▸ **TASK**:
Reproduce, from the line containing "HC T105G near" to the last line of the material, every line exactly.

▸ **DATASET CONTENT**:
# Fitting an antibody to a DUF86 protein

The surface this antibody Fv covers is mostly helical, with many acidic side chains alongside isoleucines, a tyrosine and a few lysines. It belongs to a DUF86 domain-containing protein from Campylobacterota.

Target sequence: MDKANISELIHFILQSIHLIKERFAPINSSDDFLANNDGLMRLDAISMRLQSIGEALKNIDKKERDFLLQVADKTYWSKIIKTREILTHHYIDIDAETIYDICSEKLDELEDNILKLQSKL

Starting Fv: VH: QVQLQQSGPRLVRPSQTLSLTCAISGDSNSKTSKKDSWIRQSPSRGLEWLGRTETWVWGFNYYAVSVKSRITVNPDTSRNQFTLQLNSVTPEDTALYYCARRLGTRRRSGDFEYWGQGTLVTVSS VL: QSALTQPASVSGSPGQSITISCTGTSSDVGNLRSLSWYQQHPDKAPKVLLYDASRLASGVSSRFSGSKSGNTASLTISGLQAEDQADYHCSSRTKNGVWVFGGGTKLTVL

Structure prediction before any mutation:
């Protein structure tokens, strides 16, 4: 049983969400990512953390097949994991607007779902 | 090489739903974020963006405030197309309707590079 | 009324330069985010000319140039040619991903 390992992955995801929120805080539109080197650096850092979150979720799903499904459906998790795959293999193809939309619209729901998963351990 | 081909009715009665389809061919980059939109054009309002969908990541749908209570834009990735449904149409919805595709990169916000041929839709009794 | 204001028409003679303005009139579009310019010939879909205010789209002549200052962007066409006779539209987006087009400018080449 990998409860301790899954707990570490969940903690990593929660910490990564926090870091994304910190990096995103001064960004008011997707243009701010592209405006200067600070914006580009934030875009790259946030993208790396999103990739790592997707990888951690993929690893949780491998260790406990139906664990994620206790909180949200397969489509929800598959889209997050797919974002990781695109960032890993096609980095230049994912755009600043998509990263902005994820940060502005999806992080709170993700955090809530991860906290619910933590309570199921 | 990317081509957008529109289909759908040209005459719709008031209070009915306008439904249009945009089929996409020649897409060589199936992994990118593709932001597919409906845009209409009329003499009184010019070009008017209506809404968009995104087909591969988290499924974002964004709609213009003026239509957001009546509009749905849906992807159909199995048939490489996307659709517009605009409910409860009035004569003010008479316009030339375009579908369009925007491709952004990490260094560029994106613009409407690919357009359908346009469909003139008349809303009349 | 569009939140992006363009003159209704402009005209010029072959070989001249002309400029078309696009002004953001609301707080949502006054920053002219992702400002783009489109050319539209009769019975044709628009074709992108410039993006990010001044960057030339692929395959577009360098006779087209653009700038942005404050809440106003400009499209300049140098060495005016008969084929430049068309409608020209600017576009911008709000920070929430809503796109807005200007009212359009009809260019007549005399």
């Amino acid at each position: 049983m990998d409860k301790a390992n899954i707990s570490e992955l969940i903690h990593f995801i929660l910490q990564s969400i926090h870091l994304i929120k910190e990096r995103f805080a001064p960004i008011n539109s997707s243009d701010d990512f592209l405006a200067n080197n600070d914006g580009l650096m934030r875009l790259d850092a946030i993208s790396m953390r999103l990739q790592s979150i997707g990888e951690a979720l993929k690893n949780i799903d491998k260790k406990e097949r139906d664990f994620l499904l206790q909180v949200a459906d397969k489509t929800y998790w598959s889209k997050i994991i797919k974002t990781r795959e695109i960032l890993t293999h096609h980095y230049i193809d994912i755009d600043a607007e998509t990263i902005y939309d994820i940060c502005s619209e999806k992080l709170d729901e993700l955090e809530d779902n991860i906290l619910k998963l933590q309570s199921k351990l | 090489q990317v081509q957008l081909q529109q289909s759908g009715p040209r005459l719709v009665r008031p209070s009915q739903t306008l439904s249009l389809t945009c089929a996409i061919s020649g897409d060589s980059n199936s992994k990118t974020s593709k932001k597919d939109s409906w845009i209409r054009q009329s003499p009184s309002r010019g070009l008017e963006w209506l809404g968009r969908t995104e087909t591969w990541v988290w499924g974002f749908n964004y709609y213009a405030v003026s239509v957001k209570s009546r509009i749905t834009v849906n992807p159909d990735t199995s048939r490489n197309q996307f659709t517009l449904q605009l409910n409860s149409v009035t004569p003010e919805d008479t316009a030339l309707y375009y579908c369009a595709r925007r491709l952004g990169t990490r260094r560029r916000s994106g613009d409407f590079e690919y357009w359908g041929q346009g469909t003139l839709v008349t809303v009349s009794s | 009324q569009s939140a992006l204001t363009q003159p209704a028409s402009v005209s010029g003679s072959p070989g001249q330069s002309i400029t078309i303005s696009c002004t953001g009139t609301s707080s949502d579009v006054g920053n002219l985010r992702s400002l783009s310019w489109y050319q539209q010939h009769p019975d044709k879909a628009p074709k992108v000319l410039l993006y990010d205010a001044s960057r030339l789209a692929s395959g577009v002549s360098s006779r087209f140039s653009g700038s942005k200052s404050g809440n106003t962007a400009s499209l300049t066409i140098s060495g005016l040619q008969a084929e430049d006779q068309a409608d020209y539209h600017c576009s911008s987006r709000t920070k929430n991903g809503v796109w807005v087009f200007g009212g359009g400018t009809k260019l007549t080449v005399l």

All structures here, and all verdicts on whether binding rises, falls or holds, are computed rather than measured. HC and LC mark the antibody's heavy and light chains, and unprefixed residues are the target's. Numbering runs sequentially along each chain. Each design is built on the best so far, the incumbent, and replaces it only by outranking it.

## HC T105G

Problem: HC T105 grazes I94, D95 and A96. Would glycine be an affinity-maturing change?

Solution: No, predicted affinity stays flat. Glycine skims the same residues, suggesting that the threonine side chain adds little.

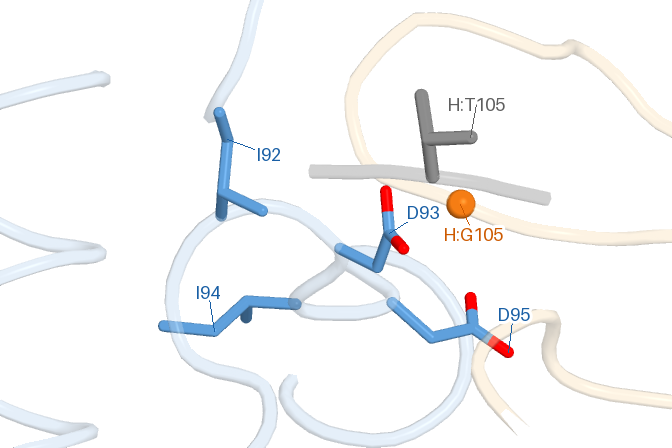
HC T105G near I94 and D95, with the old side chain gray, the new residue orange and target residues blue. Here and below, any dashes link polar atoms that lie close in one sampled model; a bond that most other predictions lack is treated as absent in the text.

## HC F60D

▸ **TASK OUTPUT**:
HC T105G near I94 and D95, with the old side chain gray, the new residue orange and target residues blue. Here and below, any dashes link polar atoms that lie close in one sampled model; a bond that most other predictions lack is treated as absent in the text.

## HC F60D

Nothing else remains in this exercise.